■ Work instruction
Your answer should be the lines from the start of the records through the line with "The starting binder, a", copied word for word.

■ The data
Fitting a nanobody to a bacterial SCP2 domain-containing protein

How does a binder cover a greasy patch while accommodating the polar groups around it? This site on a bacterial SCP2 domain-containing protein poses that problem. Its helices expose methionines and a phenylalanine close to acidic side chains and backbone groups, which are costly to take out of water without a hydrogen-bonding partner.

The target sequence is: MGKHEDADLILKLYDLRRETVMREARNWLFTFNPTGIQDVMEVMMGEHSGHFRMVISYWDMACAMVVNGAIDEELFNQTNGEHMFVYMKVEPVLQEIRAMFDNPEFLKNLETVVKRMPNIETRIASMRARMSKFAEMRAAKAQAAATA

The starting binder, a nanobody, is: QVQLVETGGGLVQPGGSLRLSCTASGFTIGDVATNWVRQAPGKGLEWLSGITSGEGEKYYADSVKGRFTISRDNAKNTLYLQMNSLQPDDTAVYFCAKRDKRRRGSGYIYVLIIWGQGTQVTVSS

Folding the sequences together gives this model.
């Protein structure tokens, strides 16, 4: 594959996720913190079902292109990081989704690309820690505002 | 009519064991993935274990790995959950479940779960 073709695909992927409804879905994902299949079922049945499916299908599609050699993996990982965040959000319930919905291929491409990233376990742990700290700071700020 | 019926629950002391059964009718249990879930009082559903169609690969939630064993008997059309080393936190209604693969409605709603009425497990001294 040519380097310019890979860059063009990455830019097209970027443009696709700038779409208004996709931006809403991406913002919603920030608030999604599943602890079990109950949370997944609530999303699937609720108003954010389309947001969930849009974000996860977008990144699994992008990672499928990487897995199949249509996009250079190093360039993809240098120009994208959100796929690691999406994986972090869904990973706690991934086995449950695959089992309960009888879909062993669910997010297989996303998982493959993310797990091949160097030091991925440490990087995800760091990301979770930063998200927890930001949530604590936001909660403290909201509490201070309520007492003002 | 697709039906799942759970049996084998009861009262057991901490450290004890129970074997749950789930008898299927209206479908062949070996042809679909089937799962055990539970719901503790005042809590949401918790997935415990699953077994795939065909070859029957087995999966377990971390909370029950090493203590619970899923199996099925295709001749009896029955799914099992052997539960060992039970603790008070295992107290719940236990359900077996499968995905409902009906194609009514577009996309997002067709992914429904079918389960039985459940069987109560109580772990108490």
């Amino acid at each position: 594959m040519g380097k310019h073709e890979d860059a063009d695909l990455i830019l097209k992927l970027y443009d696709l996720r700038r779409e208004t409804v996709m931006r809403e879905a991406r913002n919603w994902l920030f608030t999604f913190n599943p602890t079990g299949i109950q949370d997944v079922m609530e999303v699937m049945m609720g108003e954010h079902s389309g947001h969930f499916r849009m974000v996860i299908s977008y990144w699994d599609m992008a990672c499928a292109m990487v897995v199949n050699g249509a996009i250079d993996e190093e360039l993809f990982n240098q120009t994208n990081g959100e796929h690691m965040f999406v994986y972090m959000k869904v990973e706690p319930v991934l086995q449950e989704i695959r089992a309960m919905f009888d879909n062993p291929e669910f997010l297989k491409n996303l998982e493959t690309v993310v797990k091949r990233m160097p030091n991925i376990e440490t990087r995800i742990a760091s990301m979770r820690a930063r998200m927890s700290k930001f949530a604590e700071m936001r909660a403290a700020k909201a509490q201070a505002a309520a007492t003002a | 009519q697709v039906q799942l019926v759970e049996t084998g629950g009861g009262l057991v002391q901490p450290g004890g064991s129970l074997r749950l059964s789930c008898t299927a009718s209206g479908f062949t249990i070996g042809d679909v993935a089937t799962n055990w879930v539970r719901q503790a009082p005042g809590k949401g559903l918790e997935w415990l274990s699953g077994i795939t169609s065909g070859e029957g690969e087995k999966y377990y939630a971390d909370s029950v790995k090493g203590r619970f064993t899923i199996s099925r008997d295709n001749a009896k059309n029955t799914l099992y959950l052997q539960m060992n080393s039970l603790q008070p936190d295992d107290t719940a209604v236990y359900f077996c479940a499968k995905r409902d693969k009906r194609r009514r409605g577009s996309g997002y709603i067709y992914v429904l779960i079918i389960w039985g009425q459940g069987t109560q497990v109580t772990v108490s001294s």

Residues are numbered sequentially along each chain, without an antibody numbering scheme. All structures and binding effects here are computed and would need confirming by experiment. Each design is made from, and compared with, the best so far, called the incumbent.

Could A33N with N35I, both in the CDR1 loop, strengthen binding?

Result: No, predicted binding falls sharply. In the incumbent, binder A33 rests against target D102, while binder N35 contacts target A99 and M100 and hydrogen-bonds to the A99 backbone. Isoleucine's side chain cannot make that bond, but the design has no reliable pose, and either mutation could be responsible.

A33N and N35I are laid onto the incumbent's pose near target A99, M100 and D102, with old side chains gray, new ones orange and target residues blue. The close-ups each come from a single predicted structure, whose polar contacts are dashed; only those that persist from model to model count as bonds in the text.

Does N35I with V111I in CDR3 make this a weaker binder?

■ Result below
Fitting a nanobody to a bacterial SCP2 domain-containing protein

How does a binder cover a greasy patch while accommodating the polar groups around it? This site on a bacterial SCP2 domain-containing protein poses that problem. Its helices expose methionines and a phenylalanine close to acidic side chains and backbone groups, which are costly to take out of water without a hydrogen-bonding partner.

The target sequence is: MGKHEDADLILKLYDLRRETVMREARNWLFTFNPTGIQDVMEVMMGEHSGHFRMVISYWDMACAMVVNGAIDEELFNQTNGEHMFVYMKVEPVLQEIRAMFDNPEFLKNLETVVKRMPNIETRIASMRARMSKFAEMRAAKAQAAATA

The starting binder, a nanobody, is: QVQLVETGGGLVQPGGSLRLSCTASGFTIGDVATNWVRQAPGKGLEWLSGITSGEGEKYYADSVKGRFTISRDNAKNTLYLQMNSLQPDDTAVYFCAKRDKRRRGSGYIYVLIIWGQGTQVTVSS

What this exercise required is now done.